PROBLEM STATEMENT:
Using the listing below, retype exactly the lines starting at the one with "Analyst: No, predicted" and ending at the one with "Engineer: Is the", and include both.

RECORDS SUPPLIED:
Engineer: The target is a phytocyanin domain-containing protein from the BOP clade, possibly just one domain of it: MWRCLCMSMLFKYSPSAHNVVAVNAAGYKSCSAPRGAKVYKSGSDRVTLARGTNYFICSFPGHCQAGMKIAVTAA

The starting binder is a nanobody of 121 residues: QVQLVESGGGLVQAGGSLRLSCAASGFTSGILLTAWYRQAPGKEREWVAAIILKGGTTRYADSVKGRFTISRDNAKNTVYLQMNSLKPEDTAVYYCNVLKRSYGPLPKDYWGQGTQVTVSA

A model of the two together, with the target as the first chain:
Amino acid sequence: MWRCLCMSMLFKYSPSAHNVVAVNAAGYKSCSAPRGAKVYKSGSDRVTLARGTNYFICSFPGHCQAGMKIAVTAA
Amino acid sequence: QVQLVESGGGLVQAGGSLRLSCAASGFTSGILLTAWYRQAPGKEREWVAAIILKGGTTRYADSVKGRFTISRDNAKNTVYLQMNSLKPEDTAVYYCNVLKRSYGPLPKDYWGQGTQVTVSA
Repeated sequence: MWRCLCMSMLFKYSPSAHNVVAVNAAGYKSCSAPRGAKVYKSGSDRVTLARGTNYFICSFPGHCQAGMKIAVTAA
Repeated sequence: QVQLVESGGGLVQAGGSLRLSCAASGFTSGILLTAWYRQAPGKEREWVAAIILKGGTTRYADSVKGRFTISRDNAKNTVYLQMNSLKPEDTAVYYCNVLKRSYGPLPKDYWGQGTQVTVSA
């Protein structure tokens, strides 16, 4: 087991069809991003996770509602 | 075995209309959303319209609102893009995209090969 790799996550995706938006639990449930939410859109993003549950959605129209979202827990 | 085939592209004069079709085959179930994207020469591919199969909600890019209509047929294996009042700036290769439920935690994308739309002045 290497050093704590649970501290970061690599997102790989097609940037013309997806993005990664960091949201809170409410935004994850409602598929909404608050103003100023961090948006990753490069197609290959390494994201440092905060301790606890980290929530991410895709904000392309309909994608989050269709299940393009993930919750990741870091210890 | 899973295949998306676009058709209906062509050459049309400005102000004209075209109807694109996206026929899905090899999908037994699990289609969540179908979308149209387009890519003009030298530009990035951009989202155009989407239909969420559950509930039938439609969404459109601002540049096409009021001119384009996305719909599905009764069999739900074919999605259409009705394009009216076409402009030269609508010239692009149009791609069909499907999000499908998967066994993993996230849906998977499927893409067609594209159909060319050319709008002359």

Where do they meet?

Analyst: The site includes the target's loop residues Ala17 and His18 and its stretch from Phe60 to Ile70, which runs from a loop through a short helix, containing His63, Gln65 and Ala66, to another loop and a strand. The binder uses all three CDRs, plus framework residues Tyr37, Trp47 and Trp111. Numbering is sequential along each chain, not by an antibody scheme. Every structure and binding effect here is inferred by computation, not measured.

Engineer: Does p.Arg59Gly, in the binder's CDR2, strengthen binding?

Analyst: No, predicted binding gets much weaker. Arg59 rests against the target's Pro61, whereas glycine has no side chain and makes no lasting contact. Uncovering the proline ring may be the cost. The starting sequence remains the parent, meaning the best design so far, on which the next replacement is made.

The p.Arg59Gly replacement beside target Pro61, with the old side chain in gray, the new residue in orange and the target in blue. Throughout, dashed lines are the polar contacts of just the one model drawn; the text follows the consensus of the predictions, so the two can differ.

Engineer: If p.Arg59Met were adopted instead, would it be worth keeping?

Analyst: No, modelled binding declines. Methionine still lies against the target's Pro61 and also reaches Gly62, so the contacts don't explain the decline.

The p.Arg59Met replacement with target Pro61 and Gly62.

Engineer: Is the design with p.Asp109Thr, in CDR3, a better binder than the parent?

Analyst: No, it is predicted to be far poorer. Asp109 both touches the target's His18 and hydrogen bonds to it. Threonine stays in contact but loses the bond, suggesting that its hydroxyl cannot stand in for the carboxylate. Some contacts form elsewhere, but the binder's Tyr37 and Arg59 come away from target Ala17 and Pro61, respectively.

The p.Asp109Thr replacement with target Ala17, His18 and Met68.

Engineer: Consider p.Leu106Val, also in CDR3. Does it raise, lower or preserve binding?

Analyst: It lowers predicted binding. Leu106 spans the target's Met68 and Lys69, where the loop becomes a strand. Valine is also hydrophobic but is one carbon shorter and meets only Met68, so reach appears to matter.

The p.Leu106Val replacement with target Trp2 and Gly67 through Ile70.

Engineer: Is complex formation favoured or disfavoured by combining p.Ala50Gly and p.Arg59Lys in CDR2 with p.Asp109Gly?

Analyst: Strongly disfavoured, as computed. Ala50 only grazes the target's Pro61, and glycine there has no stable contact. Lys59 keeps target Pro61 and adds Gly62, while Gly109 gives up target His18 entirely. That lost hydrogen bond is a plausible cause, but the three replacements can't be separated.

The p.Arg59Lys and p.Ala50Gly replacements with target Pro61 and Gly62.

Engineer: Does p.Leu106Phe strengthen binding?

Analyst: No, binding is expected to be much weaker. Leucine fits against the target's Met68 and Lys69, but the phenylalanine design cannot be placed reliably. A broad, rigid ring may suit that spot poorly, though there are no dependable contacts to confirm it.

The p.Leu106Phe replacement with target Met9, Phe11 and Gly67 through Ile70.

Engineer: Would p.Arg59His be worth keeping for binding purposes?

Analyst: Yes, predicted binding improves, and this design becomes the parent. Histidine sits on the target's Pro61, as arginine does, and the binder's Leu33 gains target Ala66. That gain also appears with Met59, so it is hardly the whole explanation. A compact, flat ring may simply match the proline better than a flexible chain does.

SOLUTION TO THE PROBLEM:
Analyst: No, predicted binding gets much weaker. Arg59 rests against the target's Pro61, whereas glycine has no side chain and makes no lasting contact. Uncovering the proline ring may be the cost. The starting sequence remains the parent, meaning the best design so far, on which the next replacement is made.

The p.Arg59Gly replacement beside target Pro61, with the old side chain in gray, the new residue in orange and the target in blue. Throughout, dashed lines are the polar contacts of just the one model drawn; the text follows the consensus of the predictions, so the two can differ.

Engineer: If p.Arg59Met were adopted instead, would it be worth keeping?

Analyst: No, modelled binding declines. Methionine still lies against the target's Pro61 and also reaches Gly62, so the contacts don't explain the decline.

The p.Arg59Met replacement with target Pro61 and Gly62.

Engineer: Is the design with p.Asp109Thr, in CDR3, a better binder than the parent?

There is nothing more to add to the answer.